2. Buffer initial content depends on the backend
Most backends pre-fill each region with 0xFF at full size on
set_target, so region_size may already return the real flash
size and read_byte returns 0xFF — that's NOT the chip's content,
it's a dummy erased-flash fill. Always call mp.backend.read() (or
mp.file.load(path)) before assuming mp.memory.read_* reflects
what's on the chip.
3. Word-addressed targets — DSC, dsPIC and friends
Freescale / NXP DSC (MC56F8xxx) is word-addressed: one device
address points to a 16-bit cell, but the buffer holds raw bytes,
so region.size is 2× the addressable word count and
cell_size = 2.
Check cell_size and convert when crossing the address ↔ buffer-offset
boundary:
local info = mp.memory.get_region_info() -- e.g. P_Flash on MC56F8006
-- info.start_address = 0x800, size = 12288 (bytes), cell_size = 2
-- → 6144 device words from word-address 0x800 to 0x37FF
-- byte_offset (Lua API) = (device_address - start_address) * cell_size
local addr = 0x900
local byte_offset = (addr - info.start_address) * info.cell_size -- 0x200
local lo = mp.memory.read_byte(info.name, byte_offset)
local hi = mp.memory.read_byte(info.name, byte_offset + 1)
local word = lo | (hi << 8)
The _at helpers (read_at, read_byte_at, write_at,
write_byte_at, addr_to_offset, offset_to_addr) do NOT
multiply by cell_size — they treat address - start_address
as a byte offset into the buffer.
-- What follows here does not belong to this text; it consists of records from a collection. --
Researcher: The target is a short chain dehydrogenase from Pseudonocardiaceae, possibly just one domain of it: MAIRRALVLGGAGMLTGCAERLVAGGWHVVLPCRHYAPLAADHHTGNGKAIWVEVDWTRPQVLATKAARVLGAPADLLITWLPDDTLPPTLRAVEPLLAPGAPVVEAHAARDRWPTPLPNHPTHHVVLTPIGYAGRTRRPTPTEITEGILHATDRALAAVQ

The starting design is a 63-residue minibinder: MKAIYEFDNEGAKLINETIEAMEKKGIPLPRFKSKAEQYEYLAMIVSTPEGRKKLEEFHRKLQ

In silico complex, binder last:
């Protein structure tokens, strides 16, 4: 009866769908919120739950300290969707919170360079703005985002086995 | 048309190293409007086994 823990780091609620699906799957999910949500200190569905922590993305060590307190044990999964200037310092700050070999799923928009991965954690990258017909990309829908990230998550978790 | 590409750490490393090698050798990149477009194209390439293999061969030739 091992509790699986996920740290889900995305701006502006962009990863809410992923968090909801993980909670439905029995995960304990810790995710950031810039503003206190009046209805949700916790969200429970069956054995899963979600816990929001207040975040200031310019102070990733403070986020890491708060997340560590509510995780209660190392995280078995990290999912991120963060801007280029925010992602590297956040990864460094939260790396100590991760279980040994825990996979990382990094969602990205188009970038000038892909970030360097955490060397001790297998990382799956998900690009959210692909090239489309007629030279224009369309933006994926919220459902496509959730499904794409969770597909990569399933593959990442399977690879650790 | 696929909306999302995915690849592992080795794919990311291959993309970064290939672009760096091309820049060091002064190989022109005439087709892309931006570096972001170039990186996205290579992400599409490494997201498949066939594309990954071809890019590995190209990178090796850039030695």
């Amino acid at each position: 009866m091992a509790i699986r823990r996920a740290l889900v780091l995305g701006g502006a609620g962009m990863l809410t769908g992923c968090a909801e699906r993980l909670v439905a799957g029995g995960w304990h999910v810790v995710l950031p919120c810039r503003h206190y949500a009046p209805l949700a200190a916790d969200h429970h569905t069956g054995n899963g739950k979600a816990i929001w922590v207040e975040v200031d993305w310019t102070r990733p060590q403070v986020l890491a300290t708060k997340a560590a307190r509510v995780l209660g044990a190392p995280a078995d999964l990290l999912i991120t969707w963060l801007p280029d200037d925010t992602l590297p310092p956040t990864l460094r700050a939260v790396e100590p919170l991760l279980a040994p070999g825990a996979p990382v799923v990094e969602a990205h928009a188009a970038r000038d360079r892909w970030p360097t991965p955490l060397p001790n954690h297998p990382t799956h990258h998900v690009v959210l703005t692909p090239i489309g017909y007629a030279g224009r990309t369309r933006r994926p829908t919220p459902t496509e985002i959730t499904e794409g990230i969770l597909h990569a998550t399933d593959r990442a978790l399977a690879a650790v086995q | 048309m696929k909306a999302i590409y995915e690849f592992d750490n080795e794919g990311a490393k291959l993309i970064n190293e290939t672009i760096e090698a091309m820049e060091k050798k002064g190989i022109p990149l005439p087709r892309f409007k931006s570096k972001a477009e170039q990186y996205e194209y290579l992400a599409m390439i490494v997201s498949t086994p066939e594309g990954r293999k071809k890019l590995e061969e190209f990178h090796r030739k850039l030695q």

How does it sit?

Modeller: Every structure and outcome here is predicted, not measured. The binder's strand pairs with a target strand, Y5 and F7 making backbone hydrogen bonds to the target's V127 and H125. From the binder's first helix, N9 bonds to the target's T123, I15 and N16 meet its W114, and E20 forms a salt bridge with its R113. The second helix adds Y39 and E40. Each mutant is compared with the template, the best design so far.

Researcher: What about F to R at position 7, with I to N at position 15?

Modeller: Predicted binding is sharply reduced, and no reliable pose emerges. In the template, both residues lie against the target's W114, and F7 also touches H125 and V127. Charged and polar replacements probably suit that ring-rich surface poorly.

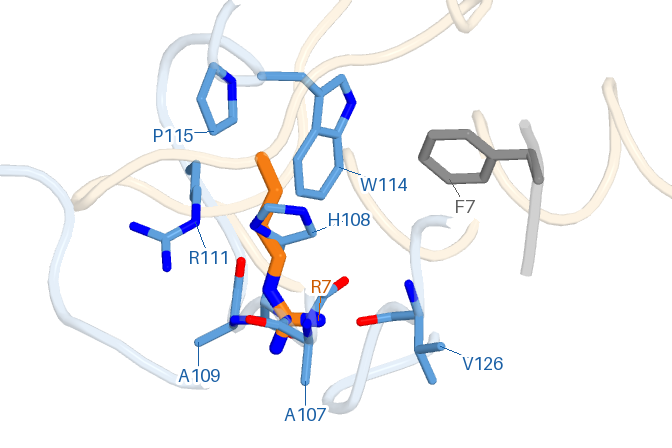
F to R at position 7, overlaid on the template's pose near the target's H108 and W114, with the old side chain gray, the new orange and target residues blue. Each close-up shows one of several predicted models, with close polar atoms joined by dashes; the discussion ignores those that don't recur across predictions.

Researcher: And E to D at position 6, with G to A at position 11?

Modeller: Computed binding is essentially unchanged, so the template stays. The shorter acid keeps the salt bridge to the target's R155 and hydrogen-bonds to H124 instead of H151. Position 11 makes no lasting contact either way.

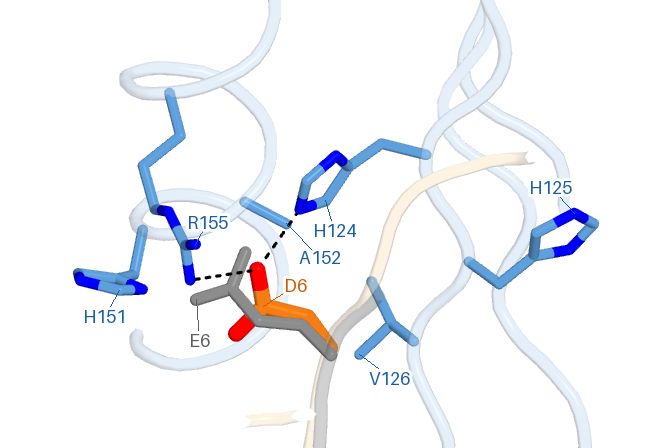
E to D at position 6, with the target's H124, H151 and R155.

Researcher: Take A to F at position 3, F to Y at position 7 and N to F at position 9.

On cell_size == 1 that's
identity; on DSC you must pre-multiply by cell_size yourself,
or work in byte offsets directly with read_range / read_byte.
mp.memory.go_to(region, off) and cursor_offset(region) operate
on buffer bytes, not device words — multiply your address by
cell_size if it came from a datasheet or HEX file.